EXERCISE INSTRUCTIONS: Omit the pictures. Transcribe exactly the lines below, from the one with "The binder's third" up to and including the last.
[[ PROVIDED INFORMATION, beginning ]]
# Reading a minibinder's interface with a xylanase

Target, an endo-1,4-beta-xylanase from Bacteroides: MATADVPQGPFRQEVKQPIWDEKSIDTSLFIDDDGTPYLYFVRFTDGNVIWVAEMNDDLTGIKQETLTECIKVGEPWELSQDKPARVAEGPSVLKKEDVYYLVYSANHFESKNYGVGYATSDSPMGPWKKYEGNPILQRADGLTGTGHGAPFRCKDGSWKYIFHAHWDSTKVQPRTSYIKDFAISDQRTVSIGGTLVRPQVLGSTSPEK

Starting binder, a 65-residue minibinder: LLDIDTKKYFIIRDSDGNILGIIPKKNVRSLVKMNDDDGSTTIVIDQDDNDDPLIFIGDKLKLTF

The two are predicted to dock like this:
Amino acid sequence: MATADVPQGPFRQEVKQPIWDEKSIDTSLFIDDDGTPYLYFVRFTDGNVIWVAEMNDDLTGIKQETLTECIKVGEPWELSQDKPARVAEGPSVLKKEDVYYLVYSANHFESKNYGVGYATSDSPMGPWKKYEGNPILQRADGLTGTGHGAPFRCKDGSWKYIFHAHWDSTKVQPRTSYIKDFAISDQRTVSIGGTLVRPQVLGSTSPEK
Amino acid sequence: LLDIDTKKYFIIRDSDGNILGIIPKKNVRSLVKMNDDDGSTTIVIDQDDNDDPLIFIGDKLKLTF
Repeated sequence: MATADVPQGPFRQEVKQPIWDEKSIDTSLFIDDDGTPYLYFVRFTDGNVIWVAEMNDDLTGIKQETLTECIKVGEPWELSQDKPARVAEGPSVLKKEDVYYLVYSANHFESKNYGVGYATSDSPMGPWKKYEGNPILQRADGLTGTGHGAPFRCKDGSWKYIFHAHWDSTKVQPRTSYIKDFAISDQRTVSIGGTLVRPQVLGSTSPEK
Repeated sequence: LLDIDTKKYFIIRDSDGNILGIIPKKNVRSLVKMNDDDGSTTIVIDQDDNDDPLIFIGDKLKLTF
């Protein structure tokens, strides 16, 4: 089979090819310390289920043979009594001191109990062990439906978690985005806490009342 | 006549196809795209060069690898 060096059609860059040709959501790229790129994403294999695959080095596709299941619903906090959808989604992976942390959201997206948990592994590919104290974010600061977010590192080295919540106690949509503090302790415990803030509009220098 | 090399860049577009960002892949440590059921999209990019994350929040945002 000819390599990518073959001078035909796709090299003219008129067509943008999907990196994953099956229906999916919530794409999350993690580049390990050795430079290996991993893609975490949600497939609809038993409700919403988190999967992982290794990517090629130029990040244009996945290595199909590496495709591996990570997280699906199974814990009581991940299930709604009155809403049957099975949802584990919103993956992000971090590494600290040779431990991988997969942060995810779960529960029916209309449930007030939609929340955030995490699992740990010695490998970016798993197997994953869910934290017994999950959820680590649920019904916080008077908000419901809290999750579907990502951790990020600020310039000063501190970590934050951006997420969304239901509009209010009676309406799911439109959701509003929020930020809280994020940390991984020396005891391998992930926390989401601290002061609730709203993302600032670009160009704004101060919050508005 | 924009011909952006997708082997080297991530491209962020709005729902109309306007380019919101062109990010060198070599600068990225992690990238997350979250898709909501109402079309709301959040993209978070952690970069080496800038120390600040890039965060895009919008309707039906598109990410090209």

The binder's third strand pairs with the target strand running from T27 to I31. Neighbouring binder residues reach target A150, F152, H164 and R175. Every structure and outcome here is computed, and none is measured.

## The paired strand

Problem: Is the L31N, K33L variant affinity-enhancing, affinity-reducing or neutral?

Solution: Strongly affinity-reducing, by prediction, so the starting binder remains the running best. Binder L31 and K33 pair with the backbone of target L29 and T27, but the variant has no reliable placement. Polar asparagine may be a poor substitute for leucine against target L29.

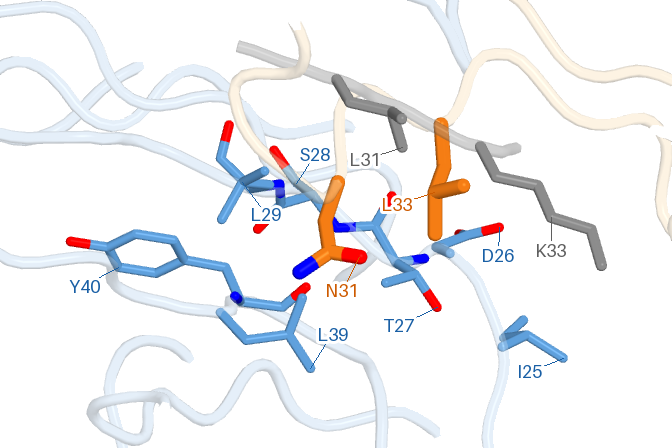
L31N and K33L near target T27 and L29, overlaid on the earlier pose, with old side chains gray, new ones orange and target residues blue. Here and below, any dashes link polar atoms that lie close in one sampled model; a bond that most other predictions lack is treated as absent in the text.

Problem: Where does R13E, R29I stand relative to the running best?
[[ PROVIDED INFORMATION, end ]]
EXPECTED OUTPUT:
The binder's third strand pairs with the target strand running from T27 to I31. Neighbouring binder residues reach target A150, F152, H164 and R175. Every structure and outcome here is computed, and none is measured.

## The paired strand

Problem: Is the L31N, K33L variant affinity-enhancing, affinity-reducing or neutral?

Solution: Strongly affinity-reducing, by prediction, so the starting binder remains the running best. Binder L31 and K33 pair with the backbone of target L29 and T27, but the variant has no reliable placement. Polar asparagine may be a poor substitute for leucine against target L29.

L31N and K33L near target T27 and L29, overlaid on the earlier pose, with old side chains gray, new ones orange and target residues blue. Here and below, any dashes link polar atoms that lie close in one sampled model; a bond that most other predictions lack is treated as absent in the text.

Problem: Where does R13E, R29I stand relative to the running best?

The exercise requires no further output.